*What you should do*: Work out how many lines in the records below include the string "helical", and reply with that number alone.

*Input material*:
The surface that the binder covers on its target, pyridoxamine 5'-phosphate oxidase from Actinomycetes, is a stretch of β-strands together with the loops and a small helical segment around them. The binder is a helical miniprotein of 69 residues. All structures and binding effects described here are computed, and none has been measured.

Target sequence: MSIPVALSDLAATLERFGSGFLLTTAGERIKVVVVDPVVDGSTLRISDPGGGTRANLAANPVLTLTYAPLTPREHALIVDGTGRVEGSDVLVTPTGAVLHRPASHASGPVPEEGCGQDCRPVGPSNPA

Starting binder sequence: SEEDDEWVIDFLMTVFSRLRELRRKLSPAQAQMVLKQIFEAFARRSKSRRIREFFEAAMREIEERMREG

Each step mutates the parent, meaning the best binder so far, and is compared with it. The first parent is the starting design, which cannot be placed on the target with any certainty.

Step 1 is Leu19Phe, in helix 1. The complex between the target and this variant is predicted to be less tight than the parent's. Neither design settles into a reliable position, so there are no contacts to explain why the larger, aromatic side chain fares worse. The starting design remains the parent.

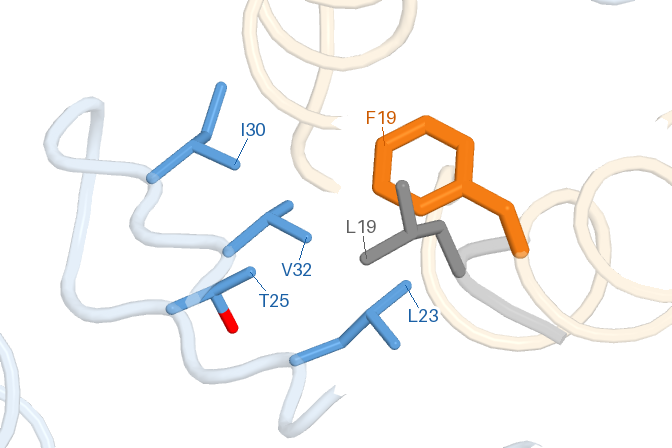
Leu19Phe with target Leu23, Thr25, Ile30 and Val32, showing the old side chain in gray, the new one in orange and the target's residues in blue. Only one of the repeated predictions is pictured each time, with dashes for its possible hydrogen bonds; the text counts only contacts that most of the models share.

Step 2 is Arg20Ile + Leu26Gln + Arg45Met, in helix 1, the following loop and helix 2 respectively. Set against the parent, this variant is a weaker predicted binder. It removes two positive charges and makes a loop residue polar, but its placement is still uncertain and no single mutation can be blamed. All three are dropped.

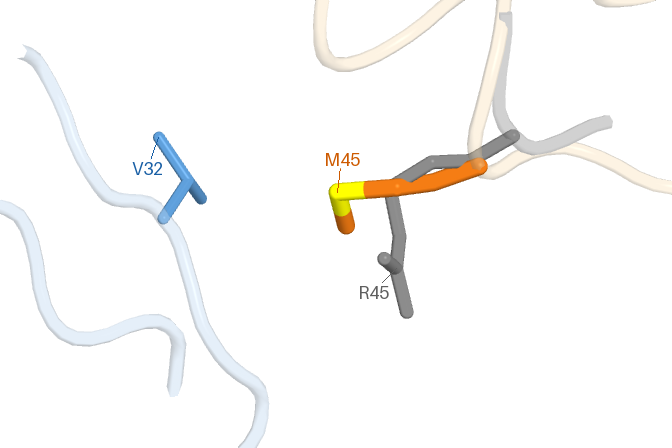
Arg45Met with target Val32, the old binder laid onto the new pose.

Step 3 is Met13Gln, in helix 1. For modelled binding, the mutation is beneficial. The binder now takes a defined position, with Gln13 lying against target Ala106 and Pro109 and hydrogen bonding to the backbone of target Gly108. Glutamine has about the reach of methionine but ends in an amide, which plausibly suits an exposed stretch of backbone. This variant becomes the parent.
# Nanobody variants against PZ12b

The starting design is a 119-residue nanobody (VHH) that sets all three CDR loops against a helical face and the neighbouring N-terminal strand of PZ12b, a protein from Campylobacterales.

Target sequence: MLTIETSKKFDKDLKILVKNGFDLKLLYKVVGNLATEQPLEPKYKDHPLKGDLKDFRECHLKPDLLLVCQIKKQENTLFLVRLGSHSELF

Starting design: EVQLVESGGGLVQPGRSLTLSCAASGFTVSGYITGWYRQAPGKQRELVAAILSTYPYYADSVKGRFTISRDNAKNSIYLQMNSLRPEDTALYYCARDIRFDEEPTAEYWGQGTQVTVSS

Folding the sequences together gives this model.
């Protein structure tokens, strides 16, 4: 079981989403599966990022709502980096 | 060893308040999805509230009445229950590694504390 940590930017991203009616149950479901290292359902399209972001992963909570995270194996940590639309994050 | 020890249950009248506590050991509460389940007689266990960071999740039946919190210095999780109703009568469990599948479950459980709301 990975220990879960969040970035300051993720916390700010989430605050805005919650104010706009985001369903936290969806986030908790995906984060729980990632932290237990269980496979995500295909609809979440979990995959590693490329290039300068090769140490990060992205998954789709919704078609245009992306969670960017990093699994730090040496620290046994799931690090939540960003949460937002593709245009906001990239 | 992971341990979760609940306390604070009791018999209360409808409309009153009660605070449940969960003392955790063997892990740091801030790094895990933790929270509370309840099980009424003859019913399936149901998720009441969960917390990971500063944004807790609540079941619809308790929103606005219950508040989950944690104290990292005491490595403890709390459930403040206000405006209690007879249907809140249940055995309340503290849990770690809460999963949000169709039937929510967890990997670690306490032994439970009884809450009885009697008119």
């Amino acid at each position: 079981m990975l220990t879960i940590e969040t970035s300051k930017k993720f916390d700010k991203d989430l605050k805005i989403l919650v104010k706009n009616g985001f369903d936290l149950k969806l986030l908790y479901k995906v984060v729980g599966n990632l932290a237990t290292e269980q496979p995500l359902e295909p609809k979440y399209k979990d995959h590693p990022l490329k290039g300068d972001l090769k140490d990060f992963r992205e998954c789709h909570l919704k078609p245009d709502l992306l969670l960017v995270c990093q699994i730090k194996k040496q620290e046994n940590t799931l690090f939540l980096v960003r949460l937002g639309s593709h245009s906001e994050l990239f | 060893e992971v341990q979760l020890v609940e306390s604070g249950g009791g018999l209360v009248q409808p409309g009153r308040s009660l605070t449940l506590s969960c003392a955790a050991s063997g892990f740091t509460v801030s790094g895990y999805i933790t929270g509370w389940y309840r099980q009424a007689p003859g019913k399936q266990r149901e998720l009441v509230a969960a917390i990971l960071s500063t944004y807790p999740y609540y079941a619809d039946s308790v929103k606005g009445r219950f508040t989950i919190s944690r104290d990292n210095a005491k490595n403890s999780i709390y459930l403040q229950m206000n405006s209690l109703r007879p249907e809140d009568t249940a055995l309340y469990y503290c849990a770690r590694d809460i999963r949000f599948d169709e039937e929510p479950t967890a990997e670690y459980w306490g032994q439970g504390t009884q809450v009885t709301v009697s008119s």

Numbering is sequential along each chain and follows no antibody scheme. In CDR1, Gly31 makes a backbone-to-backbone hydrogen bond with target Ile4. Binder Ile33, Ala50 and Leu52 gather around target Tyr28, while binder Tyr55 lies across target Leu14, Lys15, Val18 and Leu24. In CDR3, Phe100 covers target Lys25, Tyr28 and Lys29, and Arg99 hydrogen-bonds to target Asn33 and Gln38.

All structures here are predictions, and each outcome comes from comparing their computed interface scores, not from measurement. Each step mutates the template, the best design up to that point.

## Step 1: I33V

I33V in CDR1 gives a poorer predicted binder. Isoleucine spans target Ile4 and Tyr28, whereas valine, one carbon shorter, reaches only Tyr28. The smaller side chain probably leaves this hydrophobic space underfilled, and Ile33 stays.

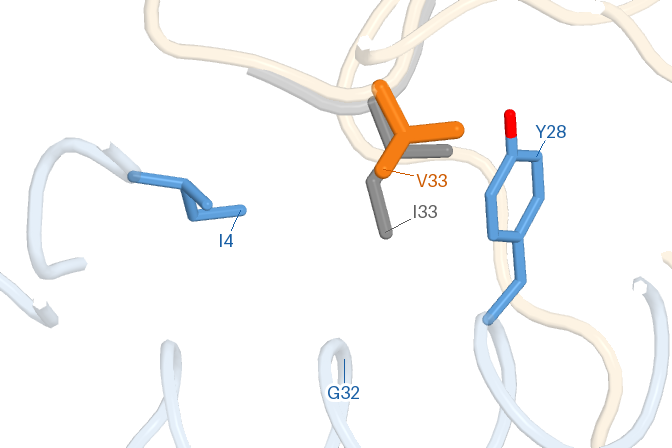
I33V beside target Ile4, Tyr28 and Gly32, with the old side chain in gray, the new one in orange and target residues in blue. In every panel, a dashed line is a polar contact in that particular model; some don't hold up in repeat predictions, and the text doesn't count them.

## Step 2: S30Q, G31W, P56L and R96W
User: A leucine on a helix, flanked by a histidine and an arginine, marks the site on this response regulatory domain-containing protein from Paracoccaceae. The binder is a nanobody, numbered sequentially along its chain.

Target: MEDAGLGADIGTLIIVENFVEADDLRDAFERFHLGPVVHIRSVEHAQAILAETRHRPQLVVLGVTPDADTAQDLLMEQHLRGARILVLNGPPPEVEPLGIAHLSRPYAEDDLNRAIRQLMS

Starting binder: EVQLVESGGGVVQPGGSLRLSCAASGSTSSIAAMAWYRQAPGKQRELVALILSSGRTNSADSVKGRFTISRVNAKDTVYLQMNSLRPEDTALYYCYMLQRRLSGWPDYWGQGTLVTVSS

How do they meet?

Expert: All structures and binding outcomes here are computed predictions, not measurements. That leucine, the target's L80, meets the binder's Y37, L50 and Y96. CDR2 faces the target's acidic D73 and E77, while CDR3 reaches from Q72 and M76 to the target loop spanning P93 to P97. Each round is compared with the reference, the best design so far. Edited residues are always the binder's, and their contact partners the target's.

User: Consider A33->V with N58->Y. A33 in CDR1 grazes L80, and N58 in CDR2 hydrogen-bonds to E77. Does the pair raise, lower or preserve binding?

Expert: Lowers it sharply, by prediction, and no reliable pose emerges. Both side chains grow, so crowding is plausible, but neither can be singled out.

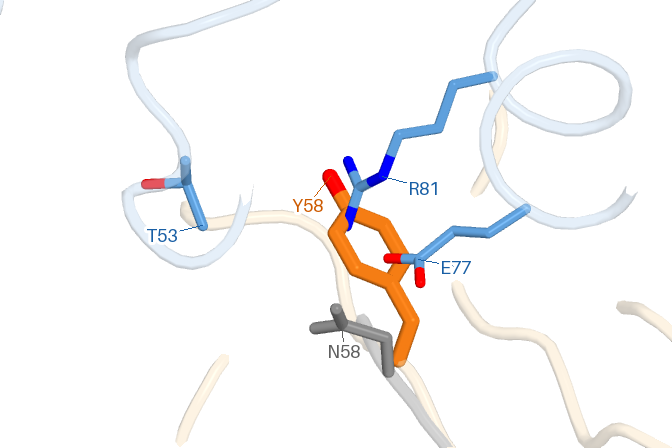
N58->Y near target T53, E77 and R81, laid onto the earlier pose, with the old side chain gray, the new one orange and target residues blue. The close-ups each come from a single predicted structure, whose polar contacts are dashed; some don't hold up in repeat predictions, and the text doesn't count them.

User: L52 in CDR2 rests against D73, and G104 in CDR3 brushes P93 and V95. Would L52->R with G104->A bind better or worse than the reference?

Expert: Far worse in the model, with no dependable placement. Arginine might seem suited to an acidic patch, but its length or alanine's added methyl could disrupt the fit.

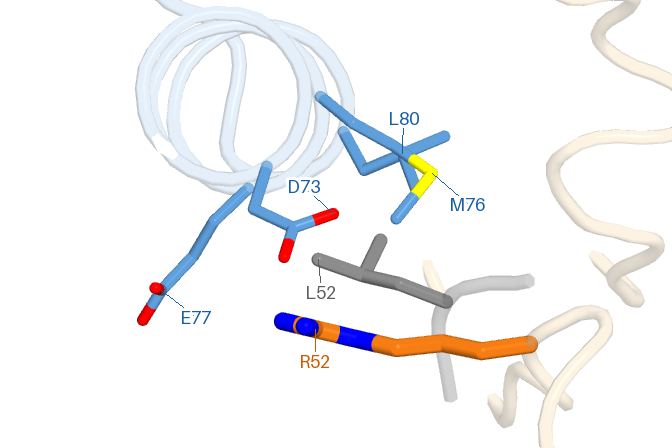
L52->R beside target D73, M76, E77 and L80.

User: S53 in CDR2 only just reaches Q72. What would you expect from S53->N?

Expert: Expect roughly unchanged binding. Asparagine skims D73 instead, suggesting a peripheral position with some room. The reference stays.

---

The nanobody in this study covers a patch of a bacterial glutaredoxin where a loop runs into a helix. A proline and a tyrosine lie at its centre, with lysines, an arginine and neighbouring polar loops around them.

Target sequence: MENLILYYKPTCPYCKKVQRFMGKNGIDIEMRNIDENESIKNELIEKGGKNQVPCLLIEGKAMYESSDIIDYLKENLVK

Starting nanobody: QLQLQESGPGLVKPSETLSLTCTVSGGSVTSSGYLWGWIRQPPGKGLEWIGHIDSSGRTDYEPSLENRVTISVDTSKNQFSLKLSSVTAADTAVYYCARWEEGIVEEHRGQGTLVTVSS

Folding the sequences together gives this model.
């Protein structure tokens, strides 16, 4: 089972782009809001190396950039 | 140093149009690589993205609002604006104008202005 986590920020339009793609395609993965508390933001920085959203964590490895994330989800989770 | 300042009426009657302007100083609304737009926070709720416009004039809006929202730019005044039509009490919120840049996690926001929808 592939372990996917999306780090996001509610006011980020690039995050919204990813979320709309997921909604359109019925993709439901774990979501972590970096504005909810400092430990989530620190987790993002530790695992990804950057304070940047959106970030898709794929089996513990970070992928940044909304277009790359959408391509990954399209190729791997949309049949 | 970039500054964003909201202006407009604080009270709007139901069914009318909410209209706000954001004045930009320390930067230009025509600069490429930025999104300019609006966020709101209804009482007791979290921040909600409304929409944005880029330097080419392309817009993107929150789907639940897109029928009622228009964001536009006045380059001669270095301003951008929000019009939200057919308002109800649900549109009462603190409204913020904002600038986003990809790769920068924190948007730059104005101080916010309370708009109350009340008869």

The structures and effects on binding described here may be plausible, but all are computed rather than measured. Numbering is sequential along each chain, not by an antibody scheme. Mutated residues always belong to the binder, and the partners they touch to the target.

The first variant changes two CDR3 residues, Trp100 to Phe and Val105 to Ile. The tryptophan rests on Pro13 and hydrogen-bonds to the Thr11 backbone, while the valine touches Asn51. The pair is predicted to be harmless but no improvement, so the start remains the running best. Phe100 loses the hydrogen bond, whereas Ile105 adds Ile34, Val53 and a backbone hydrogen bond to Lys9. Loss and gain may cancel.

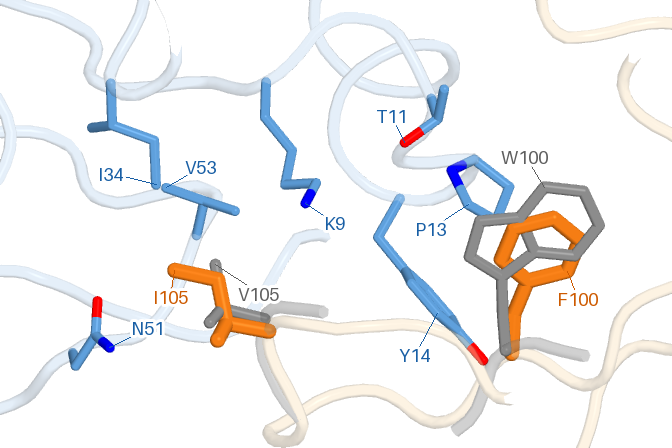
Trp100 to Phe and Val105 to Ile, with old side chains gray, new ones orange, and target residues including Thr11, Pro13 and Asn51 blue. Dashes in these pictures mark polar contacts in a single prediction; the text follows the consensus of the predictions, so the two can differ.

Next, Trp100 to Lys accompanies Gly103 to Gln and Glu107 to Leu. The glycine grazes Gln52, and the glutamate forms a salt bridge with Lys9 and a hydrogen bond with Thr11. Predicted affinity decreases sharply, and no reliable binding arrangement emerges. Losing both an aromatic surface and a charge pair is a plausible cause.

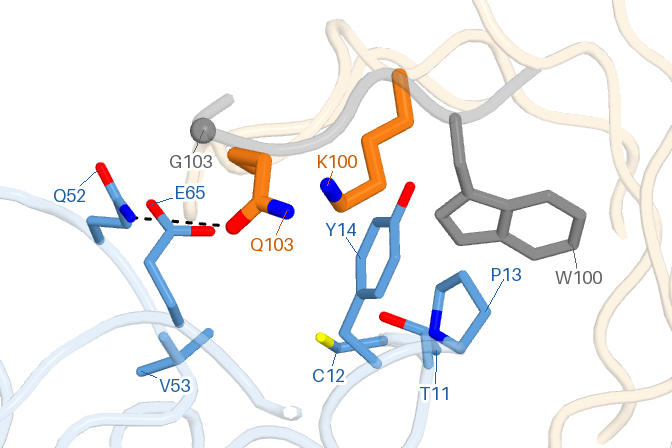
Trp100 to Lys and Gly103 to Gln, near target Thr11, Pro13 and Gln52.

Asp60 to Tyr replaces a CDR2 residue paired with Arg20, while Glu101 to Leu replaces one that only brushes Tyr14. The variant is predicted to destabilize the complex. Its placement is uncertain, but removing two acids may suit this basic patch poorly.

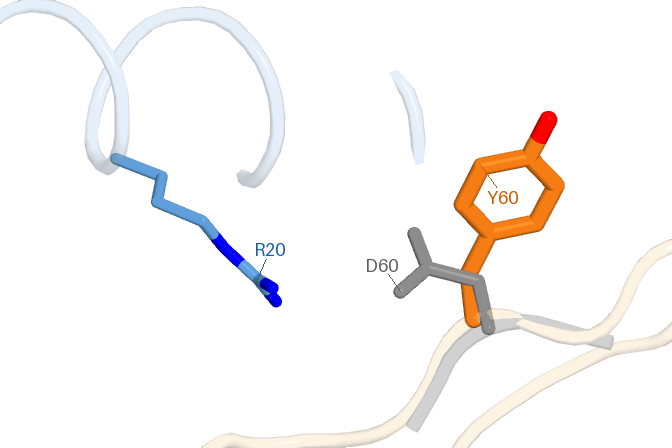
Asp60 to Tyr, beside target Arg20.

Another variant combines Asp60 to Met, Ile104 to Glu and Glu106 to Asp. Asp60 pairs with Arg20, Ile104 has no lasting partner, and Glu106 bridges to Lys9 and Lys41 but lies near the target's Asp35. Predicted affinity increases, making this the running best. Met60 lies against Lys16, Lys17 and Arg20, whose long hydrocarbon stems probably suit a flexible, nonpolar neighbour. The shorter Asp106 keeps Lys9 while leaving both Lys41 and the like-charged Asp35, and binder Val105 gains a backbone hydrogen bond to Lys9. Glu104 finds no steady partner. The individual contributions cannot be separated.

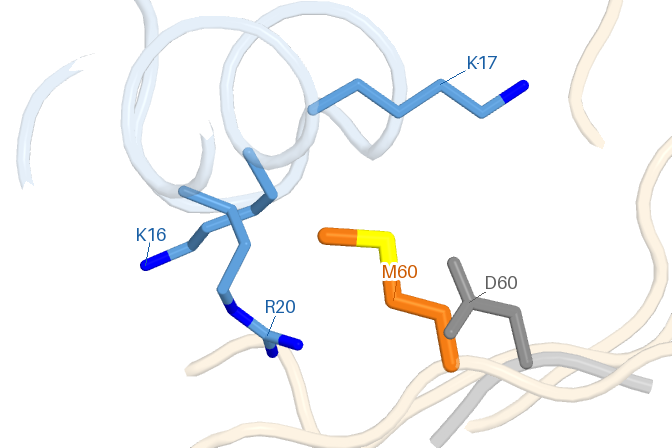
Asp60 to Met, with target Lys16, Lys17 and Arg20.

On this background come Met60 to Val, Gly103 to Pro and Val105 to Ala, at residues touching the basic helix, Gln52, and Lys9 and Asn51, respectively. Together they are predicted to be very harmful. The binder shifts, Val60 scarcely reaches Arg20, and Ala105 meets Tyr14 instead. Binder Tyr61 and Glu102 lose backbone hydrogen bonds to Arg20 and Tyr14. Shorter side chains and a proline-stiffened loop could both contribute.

*Exercise answer*: 2